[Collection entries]
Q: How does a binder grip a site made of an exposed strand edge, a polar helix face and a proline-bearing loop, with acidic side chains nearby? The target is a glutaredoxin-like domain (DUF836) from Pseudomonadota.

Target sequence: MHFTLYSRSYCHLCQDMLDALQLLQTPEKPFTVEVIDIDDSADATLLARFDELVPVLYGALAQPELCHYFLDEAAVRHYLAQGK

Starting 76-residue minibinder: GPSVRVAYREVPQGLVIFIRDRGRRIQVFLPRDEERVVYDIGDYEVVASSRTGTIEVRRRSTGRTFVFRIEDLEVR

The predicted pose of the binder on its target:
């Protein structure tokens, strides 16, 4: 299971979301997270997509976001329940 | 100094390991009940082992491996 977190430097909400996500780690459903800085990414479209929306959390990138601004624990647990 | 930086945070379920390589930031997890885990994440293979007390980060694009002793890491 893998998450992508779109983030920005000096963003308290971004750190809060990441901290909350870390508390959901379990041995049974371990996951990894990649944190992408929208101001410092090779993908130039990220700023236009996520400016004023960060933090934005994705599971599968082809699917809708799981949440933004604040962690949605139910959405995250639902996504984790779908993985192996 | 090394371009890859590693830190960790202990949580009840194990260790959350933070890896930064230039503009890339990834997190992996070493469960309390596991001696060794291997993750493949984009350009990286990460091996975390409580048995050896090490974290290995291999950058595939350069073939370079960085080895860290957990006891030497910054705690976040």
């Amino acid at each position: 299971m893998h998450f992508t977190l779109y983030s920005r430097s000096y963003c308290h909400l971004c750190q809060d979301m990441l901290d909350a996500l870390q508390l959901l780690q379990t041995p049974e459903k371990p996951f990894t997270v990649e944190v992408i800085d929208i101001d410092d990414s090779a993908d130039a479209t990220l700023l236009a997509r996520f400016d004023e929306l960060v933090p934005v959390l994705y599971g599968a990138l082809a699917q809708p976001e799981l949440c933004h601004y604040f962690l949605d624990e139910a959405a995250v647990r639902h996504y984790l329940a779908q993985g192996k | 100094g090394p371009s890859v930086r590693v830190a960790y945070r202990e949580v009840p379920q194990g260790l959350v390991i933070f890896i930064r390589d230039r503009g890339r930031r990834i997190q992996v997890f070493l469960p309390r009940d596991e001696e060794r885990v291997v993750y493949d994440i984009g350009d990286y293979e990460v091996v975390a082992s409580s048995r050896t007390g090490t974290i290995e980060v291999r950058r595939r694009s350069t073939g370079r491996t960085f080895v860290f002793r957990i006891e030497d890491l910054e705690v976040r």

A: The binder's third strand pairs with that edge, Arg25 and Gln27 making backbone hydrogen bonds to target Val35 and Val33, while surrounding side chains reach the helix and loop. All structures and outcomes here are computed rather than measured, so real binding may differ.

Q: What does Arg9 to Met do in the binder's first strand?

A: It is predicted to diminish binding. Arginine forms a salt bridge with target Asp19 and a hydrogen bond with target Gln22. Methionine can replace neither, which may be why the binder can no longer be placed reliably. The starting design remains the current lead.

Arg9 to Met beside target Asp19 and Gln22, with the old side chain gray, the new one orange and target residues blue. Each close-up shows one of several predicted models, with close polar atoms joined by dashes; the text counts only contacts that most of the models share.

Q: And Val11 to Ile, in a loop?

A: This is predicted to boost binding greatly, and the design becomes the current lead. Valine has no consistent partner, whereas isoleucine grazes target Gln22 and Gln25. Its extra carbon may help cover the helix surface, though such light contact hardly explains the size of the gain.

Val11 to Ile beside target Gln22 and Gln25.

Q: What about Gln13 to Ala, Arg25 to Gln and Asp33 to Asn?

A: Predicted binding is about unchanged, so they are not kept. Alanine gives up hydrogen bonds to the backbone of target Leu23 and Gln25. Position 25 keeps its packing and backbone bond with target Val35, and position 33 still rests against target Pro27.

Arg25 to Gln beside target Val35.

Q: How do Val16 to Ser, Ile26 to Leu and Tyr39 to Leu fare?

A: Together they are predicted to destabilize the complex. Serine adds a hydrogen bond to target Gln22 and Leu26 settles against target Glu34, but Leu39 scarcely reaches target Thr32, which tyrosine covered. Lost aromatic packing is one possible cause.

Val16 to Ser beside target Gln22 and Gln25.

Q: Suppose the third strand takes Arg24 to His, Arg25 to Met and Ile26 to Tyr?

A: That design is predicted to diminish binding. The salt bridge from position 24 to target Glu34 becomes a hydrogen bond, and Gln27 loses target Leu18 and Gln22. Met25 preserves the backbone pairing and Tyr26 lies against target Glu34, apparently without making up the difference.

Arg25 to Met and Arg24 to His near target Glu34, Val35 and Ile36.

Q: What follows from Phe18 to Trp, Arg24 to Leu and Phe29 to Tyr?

EXERCISE DIRECTIONS
In the answer, the lines from the first line of the data above through the line containing "The predicted pose" must appear exactly as written, with nothing else.

EXERCISE RESPONSE
Q: How does a binder grip a site made of an exposed strand edge, a polar helix face and a proline-bearing loop, with acidic side chains nearby? The target is a glutaredoxin-like domain (DUF836) from Pseudomonadota.

Target sequence: MHFTLYSRSYCHLCQDMLDALQLLQTPEKPFTVEVIDIDDSADATLLARFDELVPVLYGALAQPELCHYFLDEAAVRHYLAQGK

Starting 76-residue minibinder: GPSVRVAYREVPQGLVIFIRDRGRRIQVFLPRDEERVVYDIGDYEVVASSRTGTIEVRRRSTGRTFVFRIEDLEVR

The predicted pose of the binder on its target:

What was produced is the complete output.